Entries taken from a collection:
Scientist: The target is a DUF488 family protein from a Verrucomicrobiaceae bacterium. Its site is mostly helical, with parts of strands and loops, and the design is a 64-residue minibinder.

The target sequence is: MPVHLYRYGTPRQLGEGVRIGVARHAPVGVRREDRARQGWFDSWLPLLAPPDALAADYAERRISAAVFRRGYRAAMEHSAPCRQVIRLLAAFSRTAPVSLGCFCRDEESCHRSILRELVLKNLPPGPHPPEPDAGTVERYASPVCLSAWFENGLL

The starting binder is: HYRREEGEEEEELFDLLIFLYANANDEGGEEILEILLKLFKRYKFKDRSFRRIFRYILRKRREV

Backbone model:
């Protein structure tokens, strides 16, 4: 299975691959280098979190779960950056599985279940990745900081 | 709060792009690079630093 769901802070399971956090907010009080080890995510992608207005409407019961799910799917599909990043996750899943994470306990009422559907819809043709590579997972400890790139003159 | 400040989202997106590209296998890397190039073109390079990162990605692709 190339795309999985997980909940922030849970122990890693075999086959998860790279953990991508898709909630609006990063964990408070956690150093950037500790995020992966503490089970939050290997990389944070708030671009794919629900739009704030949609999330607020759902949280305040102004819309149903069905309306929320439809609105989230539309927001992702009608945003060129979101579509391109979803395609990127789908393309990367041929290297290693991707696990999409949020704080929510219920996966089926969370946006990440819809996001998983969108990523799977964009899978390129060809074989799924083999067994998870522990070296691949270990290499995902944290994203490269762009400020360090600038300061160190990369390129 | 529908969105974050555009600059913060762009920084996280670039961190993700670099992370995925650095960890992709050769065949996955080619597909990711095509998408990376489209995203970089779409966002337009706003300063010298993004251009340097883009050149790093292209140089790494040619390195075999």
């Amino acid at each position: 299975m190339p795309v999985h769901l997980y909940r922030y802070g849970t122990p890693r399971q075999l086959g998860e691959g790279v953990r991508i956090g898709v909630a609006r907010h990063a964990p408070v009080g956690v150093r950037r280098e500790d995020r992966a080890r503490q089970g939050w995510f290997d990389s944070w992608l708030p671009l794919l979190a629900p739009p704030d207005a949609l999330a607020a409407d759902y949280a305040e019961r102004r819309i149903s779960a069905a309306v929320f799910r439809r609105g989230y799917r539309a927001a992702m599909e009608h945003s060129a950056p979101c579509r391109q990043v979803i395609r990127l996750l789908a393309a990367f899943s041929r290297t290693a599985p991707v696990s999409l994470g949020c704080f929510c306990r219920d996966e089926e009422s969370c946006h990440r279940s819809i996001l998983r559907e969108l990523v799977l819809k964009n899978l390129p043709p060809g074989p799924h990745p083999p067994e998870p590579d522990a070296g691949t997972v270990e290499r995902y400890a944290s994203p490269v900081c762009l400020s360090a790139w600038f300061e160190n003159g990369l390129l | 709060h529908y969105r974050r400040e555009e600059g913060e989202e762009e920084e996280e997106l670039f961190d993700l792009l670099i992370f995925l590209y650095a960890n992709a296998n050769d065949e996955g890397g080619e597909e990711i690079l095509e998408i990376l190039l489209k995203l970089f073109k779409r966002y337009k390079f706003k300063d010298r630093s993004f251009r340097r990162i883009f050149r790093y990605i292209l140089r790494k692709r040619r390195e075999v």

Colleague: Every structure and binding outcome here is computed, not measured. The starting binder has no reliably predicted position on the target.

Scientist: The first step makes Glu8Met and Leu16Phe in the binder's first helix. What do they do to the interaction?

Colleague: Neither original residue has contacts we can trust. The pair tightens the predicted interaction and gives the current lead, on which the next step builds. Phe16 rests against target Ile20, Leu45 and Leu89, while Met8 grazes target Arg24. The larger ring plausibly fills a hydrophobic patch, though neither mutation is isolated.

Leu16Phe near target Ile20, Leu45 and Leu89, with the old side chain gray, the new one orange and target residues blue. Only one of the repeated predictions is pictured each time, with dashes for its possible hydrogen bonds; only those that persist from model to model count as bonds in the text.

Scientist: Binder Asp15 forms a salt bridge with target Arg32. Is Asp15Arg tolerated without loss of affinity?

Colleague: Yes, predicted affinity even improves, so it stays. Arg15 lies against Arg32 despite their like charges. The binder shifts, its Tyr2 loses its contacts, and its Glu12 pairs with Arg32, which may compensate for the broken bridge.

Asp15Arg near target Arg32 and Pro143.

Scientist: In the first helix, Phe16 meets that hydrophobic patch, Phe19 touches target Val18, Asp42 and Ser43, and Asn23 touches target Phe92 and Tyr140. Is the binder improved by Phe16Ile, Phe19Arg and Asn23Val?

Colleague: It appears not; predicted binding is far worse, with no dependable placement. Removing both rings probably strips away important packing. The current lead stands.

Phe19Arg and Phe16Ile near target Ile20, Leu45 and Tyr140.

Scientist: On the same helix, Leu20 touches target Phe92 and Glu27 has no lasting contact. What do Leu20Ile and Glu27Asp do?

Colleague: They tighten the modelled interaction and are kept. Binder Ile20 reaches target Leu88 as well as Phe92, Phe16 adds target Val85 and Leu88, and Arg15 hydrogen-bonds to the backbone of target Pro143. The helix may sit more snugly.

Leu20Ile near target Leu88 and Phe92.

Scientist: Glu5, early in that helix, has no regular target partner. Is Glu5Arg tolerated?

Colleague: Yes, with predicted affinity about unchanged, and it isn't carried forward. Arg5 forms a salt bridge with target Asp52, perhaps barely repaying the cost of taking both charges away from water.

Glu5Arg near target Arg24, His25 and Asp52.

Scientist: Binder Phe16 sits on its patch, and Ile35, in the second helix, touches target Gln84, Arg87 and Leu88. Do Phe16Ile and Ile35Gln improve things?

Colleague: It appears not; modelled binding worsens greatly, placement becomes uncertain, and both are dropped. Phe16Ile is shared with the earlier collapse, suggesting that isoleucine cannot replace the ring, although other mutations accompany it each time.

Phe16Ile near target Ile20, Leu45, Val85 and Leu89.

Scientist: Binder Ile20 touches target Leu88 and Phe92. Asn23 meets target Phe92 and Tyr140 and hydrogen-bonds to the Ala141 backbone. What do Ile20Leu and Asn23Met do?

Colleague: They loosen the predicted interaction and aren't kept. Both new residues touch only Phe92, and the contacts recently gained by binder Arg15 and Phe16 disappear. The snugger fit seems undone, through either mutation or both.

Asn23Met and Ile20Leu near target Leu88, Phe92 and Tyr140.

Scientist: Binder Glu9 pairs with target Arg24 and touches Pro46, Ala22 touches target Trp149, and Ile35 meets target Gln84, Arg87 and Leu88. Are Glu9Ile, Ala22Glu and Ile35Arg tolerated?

§ **WHAT YOU ARE ASKED TO DO**
Write out the entries in full, exactly as given.

§ **RESPONSE TO THIS EXERCISE**
Scientist: The target is a DUF488 family protein from a Verrucomicrobiaceae bacterium. Its site is mostly helical, with parts of strands and loops, and the design is a 64-residue minibinder.

The target sequence is: MPVHLYRYGTPRQLGEGVRIGVARHAPVGVRREDRARQGWFDSWLPLLAPPDALAADYAERRISAAVFRRGYRAAMEHSAPCRQVIRLLAAFSRTAPVSLGCFCRDEESCHRSILRELVLKNLPPGPHPPEPDAGTVERYASPVCLSAWFENGLL

The starting binder is: HYRREEGEEEEELFDLLIFLYANANDEGGEEILEILLKLFKRYKFKDRSFRRIFRYILRKRREV

Backbone model:
């Protein structure tokens, strides 16, 4: 299975691959280098979190779960950056599985279940990745900081 | 709060792009690079630093 769901802070399971956090907010009080080890995510992608207005409407019961799910799917599909990043996750899943994470306990009422559907819809043709590579997972400890790139003159 | 400040989202997106590209296998890397190039073109390079990162990605692709 190339795309999985997980909940922030849970122990890693075999086959998860790279953990991508898709909630609006990063964990408070956690150093950037500790995020992966503490089970939050290997990389944070708030671009794919629900739009704030949609999330607020759902949280305040102004819309149903069905309306929320439809609105989230539309927001992702009608945003060129979101579509391109979803395609990127789908393309990367041929290297290693991707696990999409949020704080929510219920996966089926969370946006990440819809996001998983969108990523799977964009899978390129060809074989799924083999067994998870522990070296691949270990290499995902944290994203490269762009400020360090600038300061160190990369390129 | 529908969105974050555009600059913060762009920084996280670039961190993700670099992370995925650095960890992709050769065949996955080619597909990711095509998408990376489209995203970089779409966002337009706003300063010298993004251009340097883009050149790093292209140089790494040619390195075999």
């Amino acid at each position: 299975m190339p795309v999985h769901l997980y909940r922030y802070g849970t122990p890693r399971q075999l086959g998860e691959g790279v953990r991508i956090g898709v909630a609006r907010h990063a964990p408070v009080g956690v150093r950037r280098e500790d995020r992966a080890r503490q089970g939050w995510f290997d990389s944070w992608l708030p671009l794919l979190a629900p739009p704030d207005a949609l999330a607020a409407d759902y949280a305040e019961r102004r819309i149903s779960a069905a309306v929320f799910r439809r609105g989230y799917r539309a927001a992702m599909e009608h945003s060129a950056p979101c579509r391109q990043v979803i395609r990127l996750l789908a393309a990367f899943s041929r290297t290693a599985p991707v696990s999409l994470g949020c704080f929510c306990r219920d996966e089926e009422s969370c946006h990440r279940s819809i996001l998983r559907e969108l990523v799977l819809k964009n899978l390129p043709p060809g074989p799924h990745p083999p067994e998870p590579d522990a070296g691949t997972v270990e290499r995902y400890a944290s994203p490269v900081c762009l400020s360090a790139w600038f300061e160190n003159g990369l390129l | 709060h529908y969105r974050r400040e555009e600059g913060e989202e762009e920084e996280e997106l670039f961190d993700l792009l670099i992370f995925l590209y650095a960890n992709a296998n050769d065949e996955g890397g080619e597909e990711i690079l095509e998408i990376l190039l489209k995203l970089f073109k779409r966002y337009k390079f706003k300063d010298r630093s993004f251009r340097r990162i883009f050149r790093y990605i292209l140089r790494k692709r040619r390195e075999v």

Colleague: Every structure and binding outcome here is computed, not measured. The starting binder has no reliably predicted position on the target.

Scientist: The first step makes Glu8Met and Leu16Phe in the binder's first helix. What do they do to the interaction?

Colleague: Neither original residue has contacts we can trust. The pair tightens the predicted interaction and gives the current lead, on which the next step builds. Phe16 rests against target Ile20, Leu45 and Leu89, while Met8 grazes target Arg24. The larger ring plausibly fills a hydrophobic patch, though neither mutation is isolated.

Leu16Phe near target Ile20, Leu45 and Leu89, with the old side chain gray, the new one orange and target residues blue. Only one of the repeated predictions is pictured each time, with dashes for its possible hydrogen bonds; only those that persist from model to model count as bonds in the text.

Scientist: Binder Asp15 forms a salt bridge with target Arg32. Is Asp15Arg tolerated without loss of affinity?

Colleague: Yes, predicted affinity even improves, so it stays. Arg15 lies against Arg32 despite their like charges. The binder shifts, its Tyr2 loses its contacts, and its Glu12 pairs with Arg32, which may compensate for the broken bridge.

Asp15Arg near target Arg32 and Pro143.

Scientist: In the first helix, Phe16 meets that hydrophobic patch, Phe19 touches target Val18, Asp42 and Ser43, and Asn23 touches target Phe92 and Tyr140. Is the binder improved by Phe16Ile, Phe19Arg and Asn23Val?

Colleague: It appears not; predicted binding is far worse, with no dependable placement. Removing both rings probably strips away important packing. The current lead stands.

Phe19Arg and Phe16Ile near target Ile20, Leu45 and Tyr140.

Scientist: On the same helix, Leu20 touches target Phe92 and Glu27 has no lasting contact. What do Leu20Ile and Glu27Asp do?

Colleague: They tighten the modelled interaction and are kept. Binder Ile20 reaches target Leu88 as well as Phe92, Phe16 adds target Val85 and Leu88, and Arg15 hydrogen-bonds to the backbone of target Pro143. The helix may sit more snugly.

Leu20Ile near target Leu88 and Phe92.

Scientist: Glu5, early in that helix, has no regular target partner. Is Glu5Arg tolerated?

Colleague: Yes, with predicted affinity about unchanged, and it isn't carried forward. Arg5 forms a salt bridge with target Asp52, perhaps barely repaying the cost of taking both charges away from water.

Glu5Arg near target Arg24, His25 and Asp52.

Scientist: Binder Phe16 sits on its patch, and Ile35, in the second helix, touches target Gln84, Arg87 and Leu88. Do Phe16Ile and Ile35Gln improve things?

Colleague: It appears not; modelled binding worsens greatly, placement becomes uncertain, and both are dropped. Phe16Ile is shared with the earlier collapse, suggesting that isoleucine cannot replace the ring, although other mutations accompany it each time.

Phe16Ile near target Ile20, Leu45, Val85 and Leu89.

Scientist: Binder Ile20 touches target Leu88 and Phe92. Asn23 meets target Phe92 and Tyr140 and hydrogen-bonds to the Ala141 backbone. What do Ile20Leu and Asn23Met do?

Colleague: They loosen the predicted interaction and aren't kept. Both new residues touch only Phe92, and the contacts recently gained by binder Arg15 and Phe16 disappear. The snugger fit seems undone, through either mutation or both.

Asn23Met and Ile20Leu near target Leu88, Phe92 and Tyr140.

Scientist: Binder Glu9 pairs with target Arg24 and touches Pro46, Ala22 touches target Trp149, and Ile35 meets target Gln84, Arg87 and Leu88. Are Glu9Ile, Ala22Glu and Ile35Arg tolerated?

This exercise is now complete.